▸ **SOURCE INFORMATION**
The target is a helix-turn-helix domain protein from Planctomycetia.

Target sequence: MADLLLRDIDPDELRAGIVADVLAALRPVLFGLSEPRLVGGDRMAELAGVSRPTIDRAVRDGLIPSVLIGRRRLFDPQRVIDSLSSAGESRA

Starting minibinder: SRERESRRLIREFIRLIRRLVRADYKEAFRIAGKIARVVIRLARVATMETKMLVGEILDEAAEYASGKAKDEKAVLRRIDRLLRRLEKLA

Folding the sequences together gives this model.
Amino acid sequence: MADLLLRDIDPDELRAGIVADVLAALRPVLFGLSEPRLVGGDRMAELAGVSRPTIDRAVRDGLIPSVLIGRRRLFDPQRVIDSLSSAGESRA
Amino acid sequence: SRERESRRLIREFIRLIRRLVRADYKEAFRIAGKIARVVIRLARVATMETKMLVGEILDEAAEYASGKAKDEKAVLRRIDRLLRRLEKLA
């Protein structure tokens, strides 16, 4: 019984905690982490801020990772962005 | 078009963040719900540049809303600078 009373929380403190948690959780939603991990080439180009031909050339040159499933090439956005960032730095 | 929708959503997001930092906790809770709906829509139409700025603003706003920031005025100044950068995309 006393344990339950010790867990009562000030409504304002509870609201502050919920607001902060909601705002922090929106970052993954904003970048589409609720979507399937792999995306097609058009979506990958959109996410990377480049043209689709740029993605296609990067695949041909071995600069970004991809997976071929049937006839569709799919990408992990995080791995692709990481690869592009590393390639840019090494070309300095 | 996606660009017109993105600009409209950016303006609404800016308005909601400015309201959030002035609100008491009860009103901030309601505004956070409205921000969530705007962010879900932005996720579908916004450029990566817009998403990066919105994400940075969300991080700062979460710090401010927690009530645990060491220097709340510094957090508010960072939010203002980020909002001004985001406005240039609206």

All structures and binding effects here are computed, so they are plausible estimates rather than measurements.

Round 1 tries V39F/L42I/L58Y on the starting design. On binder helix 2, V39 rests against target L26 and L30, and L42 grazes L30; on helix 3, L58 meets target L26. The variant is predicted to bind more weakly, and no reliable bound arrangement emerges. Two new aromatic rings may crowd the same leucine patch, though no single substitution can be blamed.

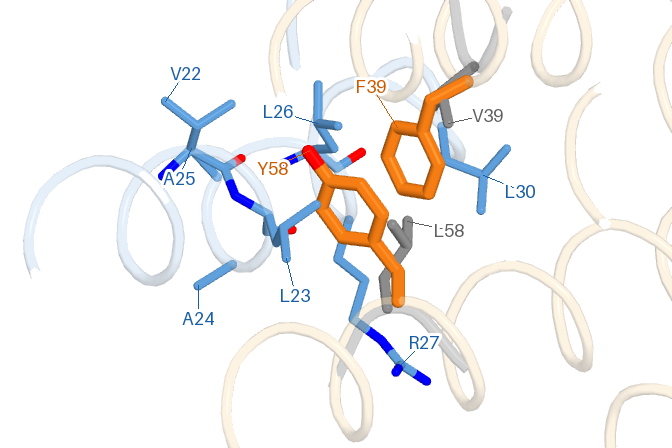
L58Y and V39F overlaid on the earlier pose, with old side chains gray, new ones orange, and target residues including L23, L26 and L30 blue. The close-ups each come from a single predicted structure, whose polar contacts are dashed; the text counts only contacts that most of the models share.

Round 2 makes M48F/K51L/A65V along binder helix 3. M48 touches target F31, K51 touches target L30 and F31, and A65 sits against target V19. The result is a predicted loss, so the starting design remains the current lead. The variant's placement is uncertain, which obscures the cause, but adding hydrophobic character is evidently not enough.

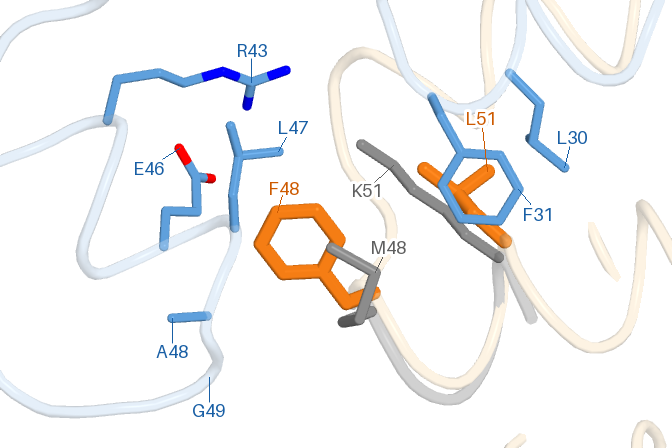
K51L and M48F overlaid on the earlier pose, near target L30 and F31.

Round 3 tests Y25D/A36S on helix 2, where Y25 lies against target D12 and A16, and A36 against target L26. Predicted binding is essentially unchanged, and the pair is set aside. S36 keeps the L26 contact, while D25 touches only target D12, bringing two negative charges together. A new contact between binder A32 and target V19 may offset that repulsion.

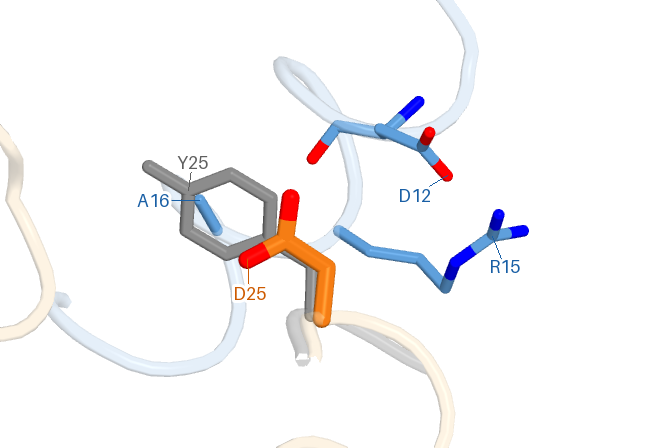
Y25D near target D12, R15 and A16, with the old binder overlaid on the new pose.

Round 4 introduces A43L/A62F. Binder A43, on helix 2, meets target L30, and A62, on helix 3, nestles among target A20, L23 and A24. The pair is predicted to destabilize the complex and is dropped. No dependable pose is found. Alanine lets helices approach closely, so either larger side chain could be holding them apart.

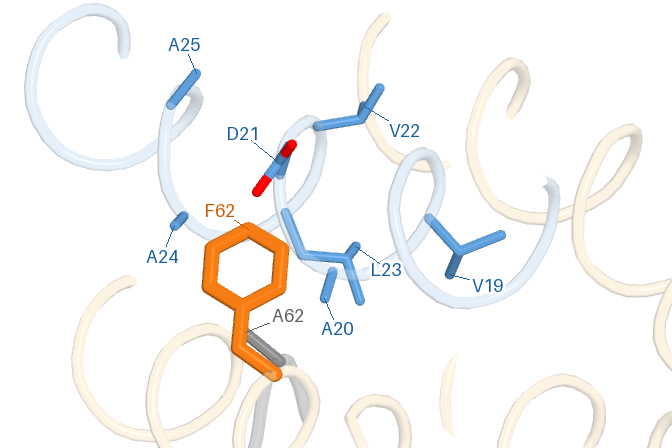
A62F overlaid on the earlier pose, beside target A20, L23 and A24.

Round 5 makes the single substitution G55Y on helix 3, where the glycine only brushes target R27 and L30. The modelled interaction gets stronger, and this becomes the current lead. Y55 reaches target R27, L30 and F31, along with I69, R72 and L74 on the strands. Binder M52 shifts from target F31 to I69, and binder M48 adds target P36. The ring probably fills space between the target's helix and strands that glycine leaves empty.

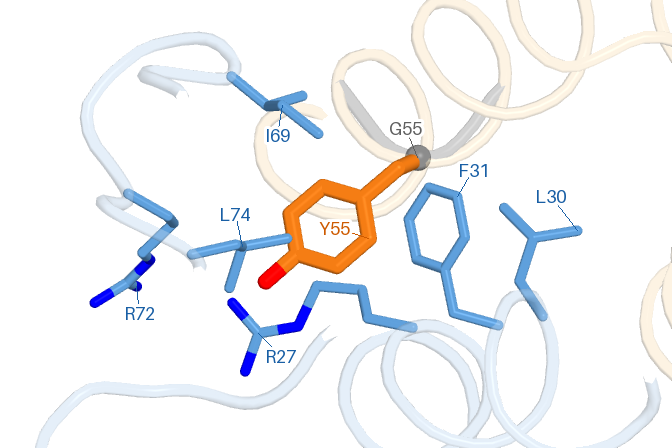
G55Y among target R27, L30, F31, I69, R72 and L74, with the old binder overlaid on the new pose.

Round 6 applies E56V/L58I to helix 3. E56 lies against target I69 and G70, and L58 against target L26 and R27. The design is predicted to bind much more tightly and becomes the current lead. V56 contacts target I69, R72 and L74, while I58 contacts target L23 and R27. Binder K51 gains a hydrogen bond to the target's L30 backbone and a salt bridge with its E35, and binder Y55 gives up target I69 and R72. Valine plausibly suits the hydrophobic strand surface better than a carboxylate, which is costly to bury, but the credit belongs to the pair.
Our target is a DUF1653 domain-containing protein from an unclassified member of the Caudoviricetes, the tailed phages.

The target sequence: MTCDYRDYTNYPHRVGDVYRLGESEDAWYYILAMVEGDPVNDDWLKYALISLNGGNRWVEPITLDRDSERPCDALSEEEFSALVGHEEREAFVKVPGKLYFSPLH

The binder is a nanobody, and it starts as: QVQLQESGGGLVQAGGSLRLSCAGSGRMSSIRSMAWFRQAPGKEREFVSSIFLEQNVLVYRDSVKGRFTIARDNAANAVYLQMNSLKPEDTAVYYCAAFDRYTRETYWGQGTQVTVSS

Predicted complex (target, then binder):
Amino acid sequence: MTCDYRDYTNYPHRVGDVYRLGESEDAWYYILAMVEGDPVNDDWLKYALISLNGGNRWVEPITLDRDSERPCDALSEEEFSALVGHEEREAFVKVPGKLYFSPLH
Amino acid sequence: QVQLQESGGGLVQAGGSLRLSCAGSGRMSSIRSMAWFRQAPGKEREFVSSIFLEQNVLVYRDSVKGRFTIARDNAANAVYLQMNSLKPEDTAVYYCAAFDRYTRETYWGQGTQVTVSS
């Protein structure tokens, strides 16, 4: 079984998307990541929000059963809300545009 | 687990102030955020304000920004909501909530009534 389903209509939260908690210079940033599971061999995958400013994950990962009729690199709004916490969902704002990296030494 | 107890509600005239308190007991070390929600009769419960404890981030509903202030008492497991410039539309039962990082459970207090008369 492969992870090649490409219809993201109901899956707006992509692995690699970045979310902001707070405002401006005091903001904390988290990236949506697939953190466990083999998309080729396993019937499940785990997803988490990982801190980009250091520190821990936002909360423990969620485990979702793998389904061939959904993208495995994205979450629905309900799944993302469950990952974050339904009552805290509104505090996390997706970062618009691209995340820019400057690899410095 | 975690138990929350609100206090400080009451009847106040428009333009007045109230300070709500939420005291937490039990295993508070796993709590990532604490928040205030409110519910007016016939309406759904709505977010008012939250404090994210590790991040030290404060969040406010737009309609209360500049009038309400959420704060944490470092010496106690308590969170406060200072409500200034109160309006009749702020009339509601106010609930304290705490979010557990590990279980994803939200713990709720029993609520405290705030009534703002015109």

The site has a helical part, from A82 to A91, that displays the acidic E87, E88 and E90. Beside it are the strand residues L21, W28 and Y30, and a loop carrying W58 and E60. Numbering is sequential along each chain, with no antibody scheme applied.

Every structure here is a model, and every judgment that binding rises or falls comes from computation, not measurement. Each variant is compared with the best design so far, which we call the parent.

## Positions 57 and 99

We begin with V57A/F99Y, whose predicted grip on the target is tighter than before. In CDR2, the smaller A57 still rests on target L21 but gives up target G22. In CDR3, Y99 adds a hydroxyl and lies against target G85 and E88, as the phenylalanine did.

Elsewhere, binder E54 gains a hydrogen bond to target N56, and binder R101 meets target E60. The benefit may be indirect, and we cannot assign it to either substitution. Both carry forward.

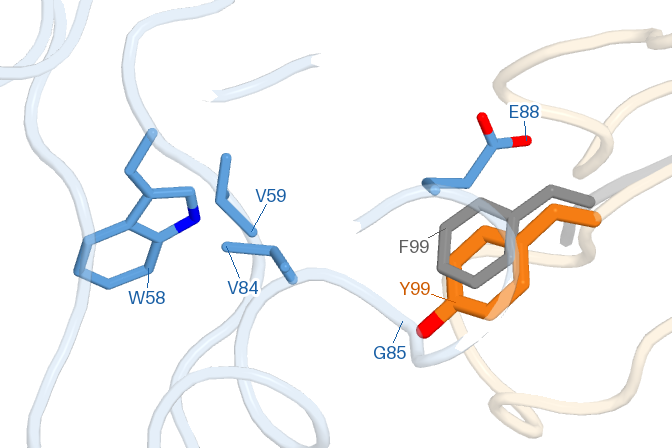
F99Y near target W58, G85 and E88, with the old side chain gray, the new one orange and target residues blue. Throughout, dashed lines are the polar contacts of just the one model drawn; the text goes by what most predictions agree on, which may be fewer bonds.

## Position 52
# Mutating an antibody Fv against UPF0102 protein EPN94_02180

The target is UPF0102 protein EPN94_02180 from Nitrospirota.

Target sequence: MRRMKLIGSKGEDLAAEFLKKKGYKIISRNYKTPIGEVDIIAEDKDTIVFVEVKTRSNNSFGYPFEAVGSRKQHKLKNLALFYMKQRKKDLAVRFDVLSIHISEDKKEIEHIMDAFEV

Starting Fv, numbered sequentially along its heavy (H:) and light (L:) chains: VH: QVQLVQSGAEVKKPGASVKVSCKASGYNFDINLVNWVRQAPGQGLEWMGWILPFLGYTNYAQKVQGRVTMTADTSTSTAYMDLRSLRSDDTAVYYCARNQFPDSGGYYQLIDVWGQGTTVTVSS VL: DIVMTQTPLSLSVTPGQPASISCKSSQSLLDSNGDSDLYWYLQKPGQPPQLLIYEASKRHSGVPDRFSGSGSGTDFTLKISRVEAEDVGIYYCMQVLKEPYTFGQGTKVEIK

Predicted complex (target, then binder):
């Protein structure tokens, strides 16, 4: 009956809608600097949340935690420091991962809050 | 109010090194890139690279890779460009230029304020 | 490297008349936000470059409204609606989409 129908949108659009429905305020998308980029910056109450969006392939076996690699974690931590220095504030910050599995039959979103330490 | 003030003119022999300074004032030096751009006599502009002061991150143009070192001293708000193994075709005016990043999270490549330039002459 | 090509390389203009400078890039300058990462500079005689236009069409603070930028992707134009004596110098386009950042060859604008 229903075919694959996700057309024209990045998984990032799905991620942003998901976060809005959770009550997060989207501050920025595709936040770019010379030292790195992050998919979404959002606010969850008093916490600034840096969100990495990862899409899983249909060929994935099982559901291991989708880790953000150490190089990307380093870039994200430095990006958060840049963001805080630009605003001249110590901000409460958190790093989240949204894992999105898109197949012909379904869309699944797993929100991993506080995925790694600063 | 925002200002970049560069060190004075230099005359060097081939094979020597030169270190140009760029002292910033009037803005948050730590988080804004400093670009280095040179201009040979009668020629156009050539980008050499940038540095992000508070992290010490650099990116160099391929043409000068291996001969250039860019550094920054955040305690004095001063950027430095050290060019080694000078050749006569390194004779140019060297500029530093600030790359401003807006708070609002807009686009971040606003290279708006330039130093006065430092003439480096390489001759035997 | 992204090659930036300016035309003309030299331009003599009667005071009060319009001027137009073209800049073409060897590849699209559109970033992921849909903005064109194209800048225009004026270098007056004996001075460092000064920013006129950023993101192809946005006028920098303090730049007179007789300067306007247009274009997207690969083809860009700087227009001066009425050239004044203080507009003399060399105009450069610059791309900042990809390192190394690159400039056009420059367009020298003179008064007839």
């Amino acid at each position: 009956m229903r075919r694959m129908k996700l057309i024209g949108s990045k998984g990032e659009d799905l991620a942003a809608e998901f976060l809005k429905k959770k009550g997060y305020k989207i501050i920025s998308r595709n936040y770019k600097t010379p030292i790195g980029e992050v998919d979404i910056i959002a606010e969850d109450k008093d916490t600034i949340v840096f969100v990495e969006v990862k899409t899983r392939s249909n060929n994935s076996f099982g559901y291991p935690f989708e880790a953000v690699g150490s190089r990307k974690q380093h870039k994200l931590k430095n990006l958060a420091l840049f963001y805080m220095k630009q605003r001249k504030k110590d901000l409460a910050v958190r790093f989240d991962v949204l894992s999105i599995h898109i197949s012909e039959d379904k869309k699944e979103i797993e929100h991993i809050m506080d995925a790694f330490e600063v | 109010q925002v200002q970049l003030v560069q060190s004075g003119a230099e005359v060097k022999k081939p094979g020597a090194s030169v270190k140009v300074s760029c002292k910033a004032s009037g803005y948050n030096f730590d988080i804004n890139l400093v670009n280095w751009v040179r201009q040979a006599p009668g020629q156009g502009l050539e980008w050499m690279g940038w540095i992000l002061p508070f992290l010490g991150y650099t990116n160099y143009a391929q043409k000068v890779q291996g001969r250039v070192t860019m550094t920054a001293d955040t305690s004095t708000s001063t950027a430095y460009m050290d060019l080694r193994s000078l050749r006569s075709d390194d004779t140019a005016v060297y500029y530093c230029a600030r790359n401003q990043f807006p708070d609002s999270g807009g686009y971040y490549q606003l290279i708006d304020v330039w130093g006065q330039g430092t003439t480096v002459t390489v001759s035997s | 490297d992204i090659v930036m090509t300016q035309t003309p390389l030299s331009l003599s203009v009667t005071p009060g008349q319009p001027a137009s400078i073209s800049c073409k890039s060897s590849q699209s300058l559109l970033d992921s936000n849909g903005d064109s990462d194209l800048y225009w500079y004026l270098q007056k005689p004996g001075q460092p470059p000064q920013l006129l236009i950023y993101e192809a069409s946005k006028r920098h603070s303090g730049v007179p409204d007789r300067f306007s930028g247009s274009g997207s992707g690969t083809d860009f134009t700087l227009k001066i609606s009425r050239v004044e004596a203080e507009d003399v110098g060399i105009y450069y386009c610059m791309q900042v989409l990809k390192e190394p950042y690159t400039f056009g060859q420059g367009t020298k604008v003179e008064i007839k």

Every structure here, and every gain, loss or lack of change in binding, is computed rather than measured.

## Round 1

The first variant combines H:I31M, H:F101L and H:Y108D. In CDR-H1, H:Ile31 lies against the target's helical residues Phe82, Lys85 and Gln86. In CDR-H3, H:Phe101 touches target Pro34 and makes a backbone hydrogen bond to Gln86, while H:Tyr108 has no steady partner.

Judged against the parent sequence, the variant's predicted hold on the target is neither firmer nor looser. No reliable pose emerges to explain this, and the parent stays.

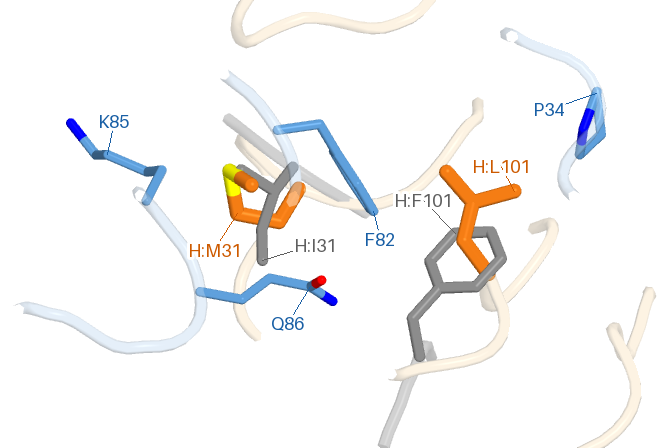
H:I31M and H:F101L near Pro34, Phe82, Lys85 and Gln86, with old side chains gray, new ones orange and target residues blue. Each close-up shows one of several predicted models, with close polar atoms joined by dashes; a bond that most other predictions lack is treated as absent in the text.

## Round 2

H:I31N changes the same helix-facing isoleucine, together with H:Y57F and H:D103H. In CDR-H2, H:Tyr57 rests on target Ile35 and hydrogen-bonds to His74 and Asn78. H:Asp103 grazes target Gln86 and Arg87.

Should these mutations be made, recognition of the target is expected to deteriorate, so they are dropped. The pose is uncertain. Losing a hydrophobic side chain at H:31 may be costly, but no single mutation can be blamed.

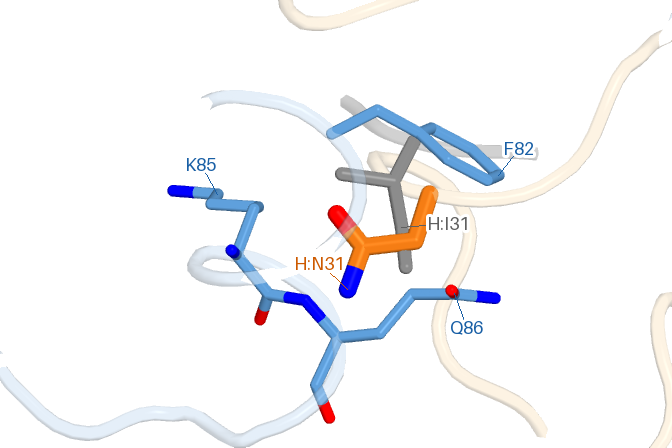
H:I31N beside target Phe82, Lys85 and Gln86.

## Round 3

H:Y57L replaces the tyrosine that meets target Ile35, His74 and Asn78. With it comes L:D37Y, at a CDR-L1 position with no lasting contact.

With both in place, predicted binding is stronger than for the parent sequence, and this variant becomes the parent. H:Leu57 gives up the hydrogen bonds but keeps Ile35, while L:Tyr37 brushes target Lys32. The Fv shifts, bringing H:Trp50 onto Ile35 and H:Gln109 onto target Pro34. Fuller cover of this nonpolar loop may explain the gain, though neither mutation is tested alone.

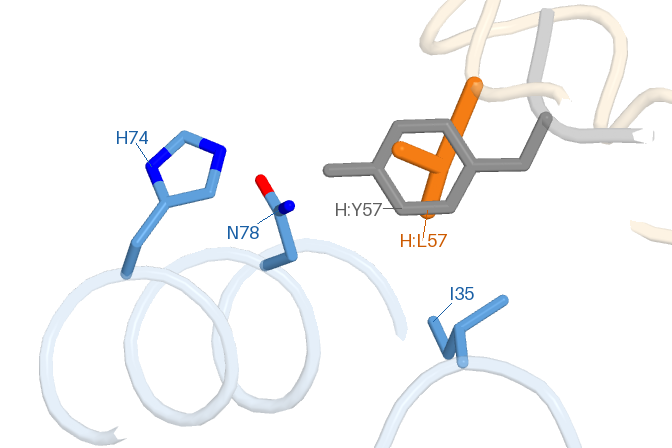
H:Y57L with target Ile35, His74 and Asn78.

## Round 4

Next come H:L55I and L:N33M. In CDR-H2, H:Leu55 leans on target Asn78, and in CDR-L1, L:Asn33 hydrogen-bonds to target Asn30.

▸ **TO DO**
Which of the lines above carry the string "MADLLLRDIDPDELRAGIVADVLAALRPVLFGLSEPRLVGGDRMAELAGVSRPTIDRAVRDGLIPSVLIGRRRLFDPQRVIDSLSSAGESRA"? Pick them out and copy them.

▸ **TASK RESPONSE**
Target sequence: MADLLLRDIDPDELRAGIVADVLAALRPVLFGLSEPRLVGGDRMAELAGVSRPTIDRAVRDGLIPSVLIGRRRLFDPQRVIDSLSSAGESRA
Amino acid sequence: MADLLLRDIDPDELRAGIVADVLAALRPVLFGLSEPRLVGGDRMAELAGVSRPTIDRAVRDGLIPSVLIGRRRLFDPQRVIDSLSSAGESRA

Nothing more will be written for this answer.